▸ Extracted records

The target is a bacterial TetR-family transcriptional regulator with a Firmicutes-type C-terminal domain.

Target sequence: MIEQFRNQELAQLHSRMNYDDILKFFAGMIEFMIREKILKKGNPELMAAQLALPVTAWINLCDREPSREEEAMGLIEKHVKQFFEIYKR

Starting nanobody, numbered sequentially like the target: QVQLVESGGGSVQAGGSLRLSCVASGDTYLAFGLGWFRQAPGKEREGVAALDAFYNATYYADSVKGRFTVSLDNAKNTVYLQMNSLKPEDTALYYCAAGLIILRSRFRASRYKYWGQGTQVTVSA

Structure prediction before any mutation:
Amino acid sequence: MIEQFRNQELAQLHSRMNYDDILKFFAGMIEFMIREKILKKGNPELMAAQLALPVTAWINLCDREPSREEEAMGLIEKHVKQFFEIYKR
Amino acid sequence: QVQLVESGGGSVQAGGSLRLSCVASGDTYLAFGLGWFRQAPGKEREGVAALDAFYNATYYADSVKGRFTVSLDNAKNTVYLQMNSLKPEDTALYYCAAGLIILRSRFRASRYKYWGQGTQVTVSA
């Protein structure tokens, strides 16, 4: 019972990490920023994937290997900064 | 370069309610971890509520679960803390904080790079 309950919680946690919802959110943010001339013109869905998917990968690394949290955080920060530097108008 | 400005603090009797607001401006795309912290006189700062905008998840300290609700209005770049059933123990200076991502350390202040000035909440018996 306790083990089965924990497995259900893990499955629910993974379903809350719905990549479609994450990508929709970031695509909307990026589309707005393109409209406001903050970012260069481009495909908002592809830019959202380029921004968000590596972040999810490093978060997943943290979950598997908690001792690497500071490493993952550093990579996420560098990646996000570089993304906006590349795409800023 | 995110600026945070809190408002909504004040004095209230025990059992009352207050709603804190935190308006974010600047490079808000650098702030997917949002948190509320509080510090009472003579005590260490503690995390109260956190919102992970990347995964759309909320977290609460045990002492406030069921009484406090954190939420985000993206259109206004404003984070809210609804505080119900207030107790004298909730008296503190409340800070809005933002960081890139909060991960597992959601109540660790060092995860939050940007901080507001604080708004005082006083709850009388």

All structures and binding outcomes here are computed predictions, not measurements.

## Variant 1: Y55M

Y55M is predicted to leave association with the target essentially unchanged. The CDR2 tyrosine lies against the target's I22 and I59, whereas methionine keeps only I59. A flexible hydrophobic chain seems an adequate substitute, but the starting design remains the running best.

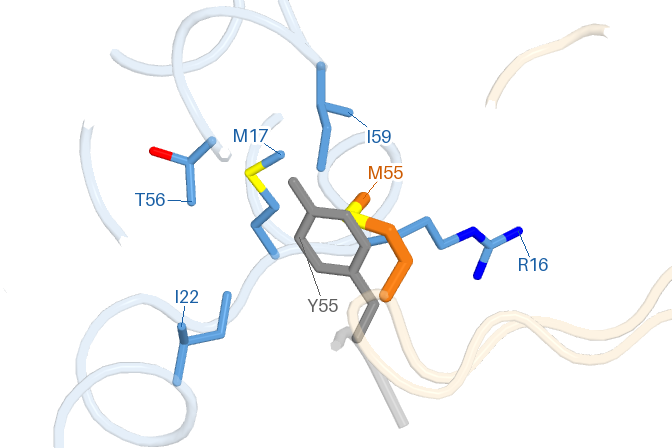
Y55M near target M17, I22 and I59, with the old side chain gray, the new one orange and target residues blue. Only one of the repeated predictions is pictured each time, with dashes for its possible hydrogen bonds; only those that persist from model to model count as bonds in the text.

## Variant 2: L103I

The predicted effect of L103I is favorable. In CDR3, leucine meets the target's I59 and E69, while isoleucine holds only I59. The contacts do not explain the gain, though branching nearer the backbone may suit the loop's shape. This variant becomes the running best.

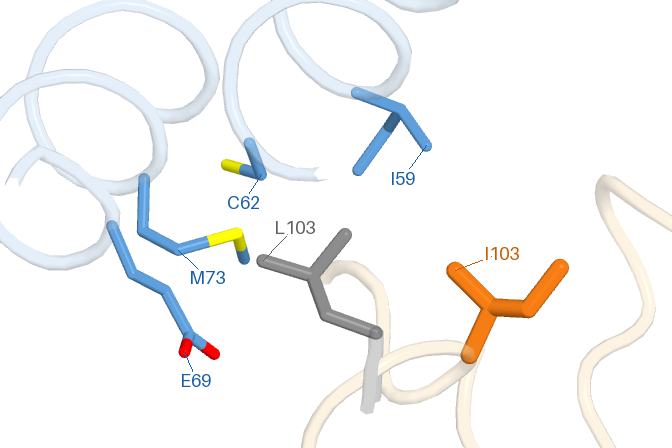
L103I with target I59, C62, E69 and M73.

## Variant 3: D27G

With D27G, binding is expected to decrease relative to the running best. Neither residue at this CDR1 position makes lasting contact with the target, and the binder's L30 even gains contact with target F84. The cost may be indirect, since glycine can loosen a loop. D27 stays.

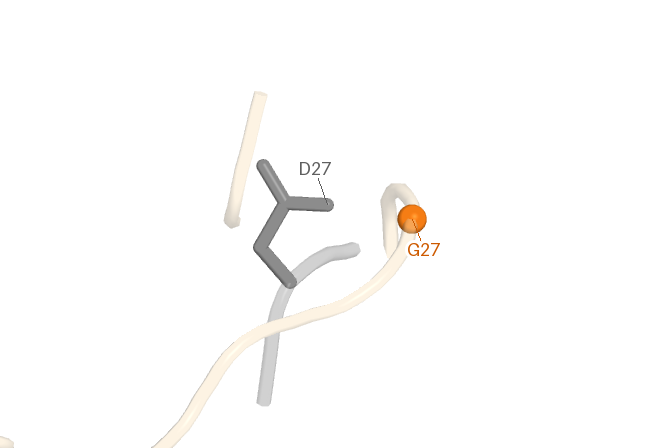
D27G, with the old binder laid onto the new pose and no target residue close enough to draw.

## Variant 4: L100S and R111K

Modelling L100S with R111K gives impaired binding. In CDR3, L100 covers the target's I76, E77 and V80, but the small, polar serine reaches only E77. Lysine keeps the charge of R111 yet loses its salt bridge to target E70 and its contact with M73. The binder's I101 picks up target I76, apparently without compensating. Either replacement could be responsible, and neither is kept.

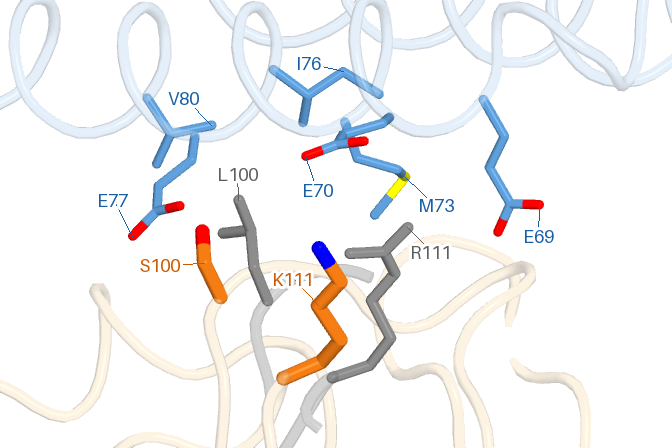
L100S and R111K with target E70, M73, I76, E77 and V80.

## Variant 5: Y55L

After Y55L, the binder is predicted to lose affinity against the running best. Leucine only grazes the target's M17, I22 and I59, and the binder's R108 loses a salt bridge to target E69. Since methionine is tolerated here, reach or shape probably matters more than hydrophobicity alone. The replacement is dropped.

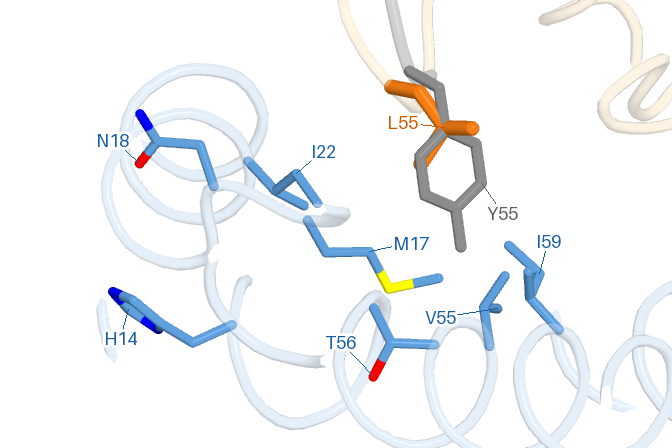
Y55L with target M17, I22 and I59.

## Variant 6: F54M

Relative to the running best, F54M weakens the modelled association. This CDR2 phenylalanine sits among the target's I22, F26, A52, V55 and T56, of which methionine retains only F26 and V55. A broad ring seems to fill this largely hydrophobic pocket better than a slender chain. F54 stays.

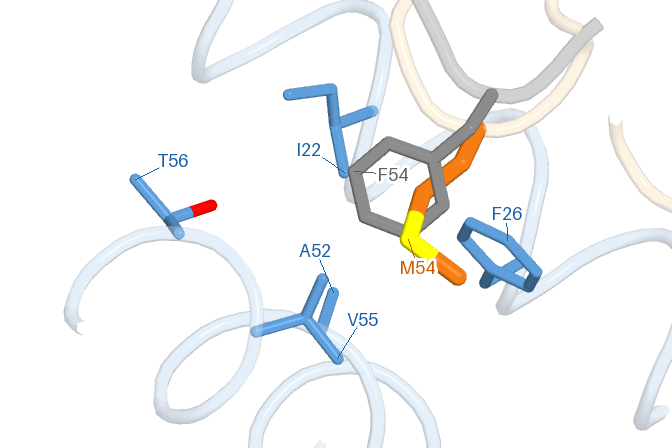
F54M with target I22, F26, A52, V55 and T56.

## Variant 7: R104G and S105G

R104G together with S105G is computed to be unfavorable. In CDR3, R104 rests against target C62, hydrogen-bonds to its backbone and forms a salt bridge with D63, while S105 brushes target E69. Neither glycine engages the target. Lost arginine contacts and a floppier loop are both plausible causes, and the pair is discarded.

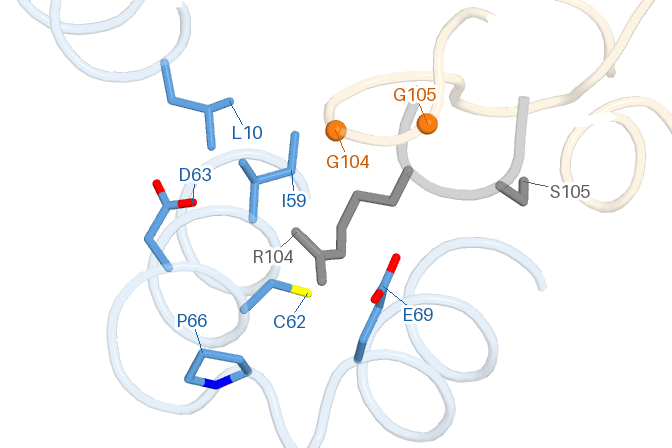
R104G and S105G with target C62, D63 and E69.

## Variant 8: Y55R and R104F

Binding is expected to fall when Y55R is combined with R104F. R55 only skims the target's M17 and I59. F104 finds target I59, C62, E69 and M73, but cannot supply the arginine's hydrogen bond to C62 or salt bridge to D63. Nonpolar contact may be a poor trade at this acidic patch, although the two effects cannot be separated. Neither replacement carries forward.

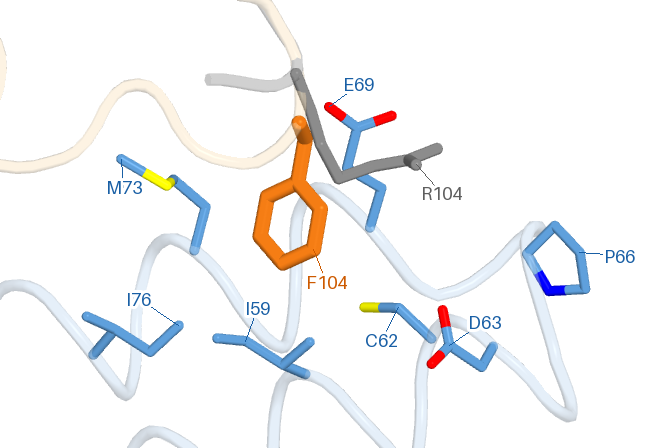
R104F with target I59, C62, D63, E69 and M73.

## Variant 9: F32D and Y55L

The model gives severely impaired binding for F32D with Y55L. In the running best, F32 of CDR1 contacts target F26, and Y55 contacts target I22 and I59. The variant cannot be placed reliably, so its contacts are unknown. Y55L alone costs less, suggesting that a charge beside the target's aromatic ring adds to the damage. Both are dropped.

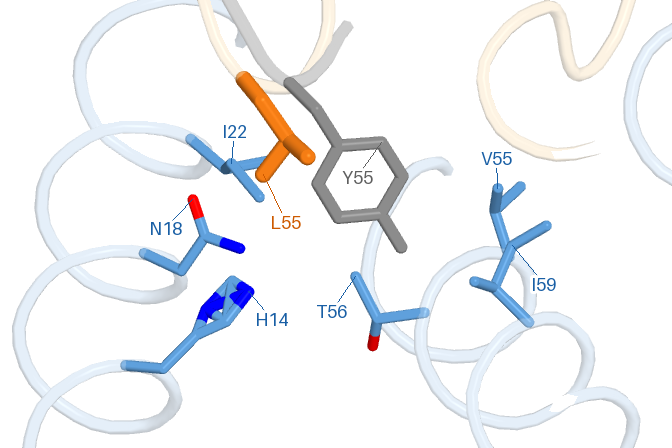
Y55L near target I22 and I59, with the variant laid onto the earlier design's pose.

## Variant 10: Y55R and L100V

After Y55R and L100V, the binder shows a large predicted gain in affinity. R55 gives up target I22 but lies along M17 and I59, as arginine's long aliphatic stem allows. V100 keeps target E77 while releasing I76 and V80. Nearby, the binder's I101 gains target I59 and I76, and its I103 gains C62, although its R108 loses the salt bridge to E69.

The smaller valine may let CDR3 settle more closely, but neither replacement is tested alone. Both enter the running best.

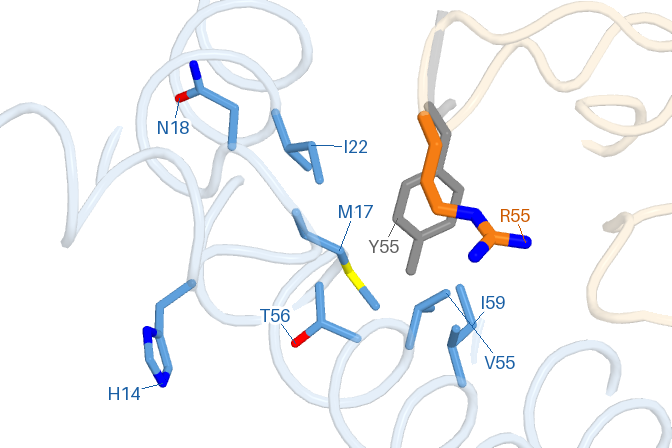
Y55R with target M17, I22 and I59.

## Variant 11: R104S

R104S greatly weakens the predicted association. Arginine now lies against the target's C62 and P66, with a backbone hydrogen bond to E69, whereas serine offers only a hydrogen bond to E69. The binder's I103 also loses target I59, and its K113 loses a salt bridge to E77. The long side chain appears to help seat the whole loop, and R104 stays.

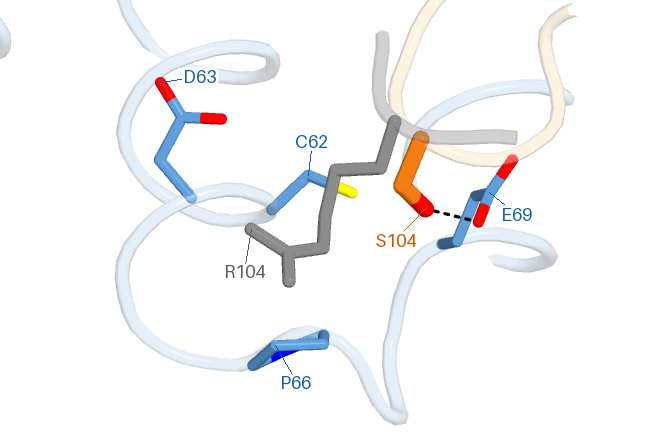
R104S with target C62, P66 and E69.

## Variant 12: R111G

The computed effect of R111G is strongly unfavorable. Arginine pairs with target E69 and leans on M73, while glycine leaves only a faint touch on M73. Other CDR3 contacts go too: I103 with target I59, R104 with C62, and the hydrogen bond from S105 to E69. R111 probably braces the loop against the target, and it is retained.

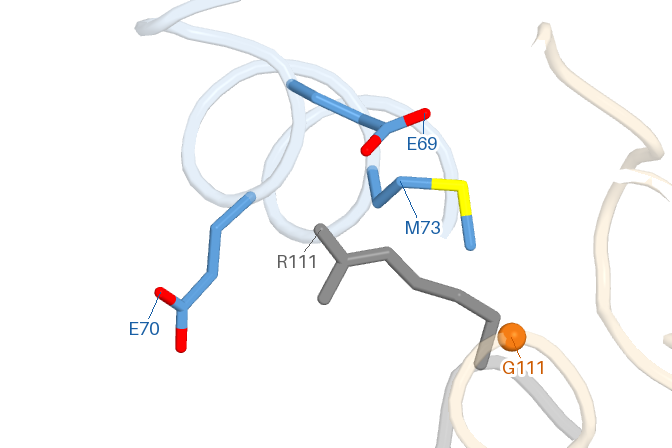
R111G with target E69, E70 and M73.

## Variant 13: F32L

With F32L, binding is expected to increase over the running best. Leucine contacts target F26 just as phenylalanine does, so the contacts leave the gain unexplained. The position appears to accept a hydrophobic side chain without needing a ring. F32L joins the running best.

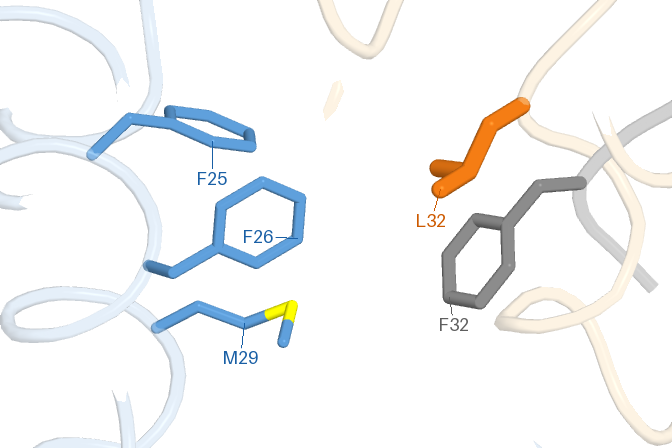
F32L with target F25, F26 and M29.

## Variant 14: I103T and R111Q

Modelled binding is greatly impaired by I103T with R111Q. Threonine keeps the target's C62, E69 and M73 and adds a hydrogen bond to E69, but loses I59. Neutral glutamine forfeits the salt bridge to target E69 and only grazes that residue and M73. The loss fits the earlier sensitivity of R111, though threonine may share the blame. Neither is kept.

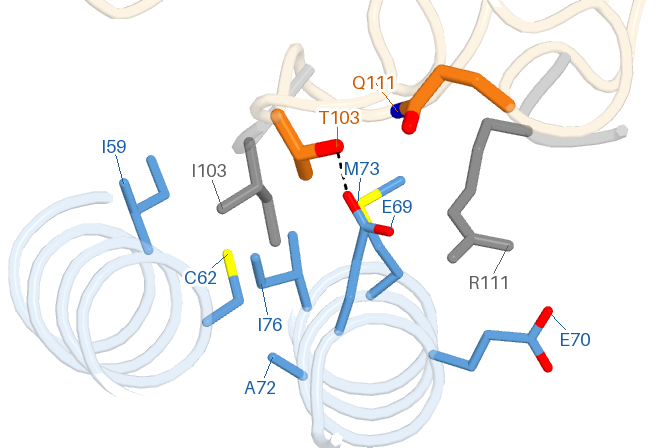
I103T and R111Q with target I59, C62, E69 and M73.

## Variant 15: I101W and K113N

▸ Exercise details
Among the entries, work out how many lines include the word "position". Answer with that number only.

▸ Answer area
2